Goal of the exercise: From the listing below, pick out each line with the word "steady".

Data records:
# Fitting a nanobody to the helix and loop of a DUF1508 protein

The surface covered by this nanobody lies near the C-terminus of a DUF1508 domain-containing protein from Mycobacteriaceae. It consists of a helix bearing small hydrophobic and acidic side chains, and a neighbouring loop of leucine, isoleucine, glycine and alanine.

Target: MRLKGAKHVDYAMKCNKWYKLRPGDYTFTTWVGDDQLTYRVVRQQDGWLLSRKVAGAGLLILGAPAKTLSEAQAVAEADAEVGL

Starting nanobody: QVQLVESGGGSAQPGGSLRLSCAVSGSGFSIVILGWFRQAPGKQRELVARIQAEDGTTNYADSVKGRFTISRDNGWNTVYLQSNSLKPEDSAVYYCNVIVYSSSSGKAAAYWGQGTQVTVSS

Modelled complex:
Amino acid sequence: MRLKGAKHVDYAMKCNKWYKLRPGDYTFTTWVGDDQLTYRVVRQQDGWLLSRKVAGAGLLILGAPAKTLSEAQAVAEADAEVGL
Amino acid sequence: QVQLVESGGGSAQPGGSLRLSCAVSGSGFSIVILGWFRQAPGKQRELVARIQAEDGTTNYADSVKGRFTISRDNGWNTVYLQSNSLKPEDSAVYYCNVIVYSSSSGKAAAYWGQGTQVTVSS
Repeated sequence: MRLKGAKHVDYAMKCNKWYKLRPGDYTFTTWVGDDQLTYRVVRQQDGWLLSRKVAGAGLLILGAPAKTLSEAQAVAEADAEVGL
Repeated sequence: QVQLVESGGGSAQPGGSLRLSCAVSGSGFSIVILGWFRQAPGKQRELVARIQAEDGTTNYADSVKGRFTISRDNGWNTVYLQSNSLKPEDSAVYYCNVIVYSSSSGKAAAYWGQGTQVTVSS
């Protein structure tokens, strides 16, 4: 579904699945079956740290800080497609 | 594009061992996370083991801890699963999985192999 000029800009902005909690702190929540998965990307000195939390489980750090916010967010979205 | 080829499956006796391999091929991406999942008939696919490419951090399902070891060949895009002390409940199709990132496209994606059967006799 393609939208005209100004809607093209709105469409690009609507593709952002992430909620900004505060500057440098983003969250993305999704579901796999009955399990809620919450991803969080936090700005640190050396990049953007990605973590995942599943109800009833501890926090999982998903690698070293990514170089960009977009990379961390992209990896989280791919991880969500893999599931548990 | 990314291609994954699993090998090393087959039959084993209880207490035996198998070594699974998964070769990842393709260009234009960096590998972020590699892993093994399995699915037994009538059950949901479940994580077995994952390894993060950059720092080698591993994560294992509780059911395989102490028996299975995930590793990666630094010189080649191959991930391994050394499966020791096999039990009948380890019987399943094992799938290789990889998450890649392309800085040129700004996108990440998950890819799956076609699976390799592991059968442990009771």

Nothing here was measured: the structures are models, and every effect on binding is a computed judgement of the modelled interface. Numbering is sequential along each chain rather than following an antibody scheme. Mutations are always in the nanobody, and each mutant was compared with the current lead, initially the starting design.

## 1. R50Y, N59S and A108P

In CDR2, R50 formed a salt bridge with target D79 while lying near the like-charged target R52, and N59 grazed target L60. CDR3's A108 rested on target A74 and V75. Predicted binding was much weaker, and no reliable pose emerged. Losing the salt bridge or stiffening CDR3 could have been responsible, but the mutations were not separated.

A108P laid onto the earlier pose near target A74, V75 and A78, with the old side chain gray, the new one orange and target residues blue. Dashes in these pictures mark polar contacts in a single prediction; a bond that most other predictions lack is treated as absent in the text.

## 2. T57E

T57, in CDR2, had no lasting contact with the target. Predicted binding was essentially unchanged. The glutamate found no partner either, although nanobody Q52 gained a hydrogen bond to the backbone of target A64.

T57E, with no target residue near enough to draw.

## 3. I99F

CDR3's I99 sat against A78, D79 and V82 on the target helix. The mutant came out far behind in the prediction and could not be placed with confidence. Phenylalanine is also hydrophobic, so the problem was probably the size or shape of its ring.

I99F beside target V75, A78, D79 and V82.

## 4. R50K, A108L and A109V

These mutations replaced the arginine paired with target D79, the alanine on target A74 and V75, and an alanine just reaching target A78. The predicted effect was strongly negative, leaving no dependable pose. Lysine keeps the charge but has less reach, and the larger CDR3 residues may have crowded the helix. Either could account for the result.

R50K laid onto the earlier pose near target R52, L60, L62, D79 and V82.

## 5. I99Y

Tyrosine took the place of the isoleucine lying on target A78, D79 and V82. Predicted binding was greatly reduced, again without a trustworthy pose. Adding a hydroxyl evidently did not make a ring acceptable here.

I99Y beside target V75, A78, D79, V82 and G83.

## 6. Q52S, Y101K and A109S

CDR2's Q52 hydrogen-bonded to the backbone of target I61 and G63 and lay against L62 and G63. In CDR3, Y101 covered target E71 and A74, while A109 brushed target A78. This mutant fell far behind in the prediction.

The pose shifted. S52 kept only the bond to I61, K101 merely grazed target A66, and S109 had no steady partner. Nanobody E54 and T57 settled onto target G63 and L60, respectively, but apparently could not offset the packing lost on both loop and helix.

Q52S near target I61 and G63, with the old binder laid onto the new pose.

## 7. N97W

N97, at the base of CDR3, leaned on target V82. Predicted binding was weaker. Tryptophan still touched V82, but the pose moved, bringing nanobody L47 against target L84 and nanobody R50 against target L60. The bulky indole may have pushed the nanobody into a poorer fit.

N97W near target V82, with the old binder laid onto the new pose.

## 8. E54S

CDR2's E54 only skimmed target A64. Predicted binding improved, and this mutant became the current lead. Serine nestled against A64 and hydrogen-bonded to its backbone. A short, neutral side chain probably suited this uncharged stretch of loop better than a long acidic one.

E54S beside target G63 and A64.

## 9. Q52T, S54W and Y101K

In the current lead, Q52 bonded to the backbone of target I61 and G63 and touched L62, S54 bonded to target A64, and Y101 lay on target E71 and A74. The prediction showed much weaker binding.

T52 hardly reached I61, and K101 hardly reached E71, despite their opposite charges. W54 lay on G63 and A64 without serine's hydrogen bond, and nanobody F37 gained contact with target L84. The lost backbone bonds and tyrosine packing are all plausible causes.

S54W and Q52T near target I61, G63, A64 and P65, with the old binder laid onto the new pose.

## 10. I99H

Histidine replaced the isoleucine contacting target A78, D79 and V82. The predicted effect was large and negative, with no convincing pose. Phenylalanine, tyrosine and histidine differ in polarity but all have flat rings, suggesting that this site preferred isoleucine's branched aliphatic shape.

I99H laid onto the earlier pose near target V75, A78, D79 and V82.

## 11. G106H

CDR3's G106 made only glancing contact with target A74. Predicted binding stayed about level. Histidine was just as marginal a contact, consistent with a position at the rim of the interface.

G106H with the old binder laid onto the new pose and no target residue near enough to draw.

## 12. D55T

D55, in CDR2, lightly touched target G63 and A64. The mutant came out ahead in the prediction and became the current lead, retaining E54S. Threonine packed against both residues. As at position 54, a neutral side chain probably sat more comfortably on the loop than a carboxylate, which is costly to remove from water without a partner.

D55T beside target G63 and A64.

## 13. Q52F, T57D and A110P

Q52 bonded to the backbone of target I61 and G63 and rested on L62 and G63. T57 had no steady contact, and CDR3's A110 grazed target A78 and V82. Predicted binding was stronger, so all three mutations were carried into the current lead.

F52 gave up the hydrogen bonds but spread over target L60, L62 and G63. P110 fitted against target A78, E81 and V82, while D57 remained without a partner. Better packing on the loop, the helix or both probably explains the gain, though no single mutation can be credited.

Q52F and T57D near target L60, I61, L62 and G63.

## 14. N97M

Exercise solution:
The pose shifted. S52 kept only the bond to I61, K101 merely grazed target A66, and S109 had no steady partner. Nanobody E54 and T57 settled onto target G63 and L60, respectively, but apparently could not offset the packing lost on both loop and helix.
Q52 bonded to the backbone of target I61 and G63 and rested on L62 and G63. T57 had no steady contact, and CDR3's A110 grazed target A78 and V82. Predicted binding was stronger, so all three mutations were carried into the current lead.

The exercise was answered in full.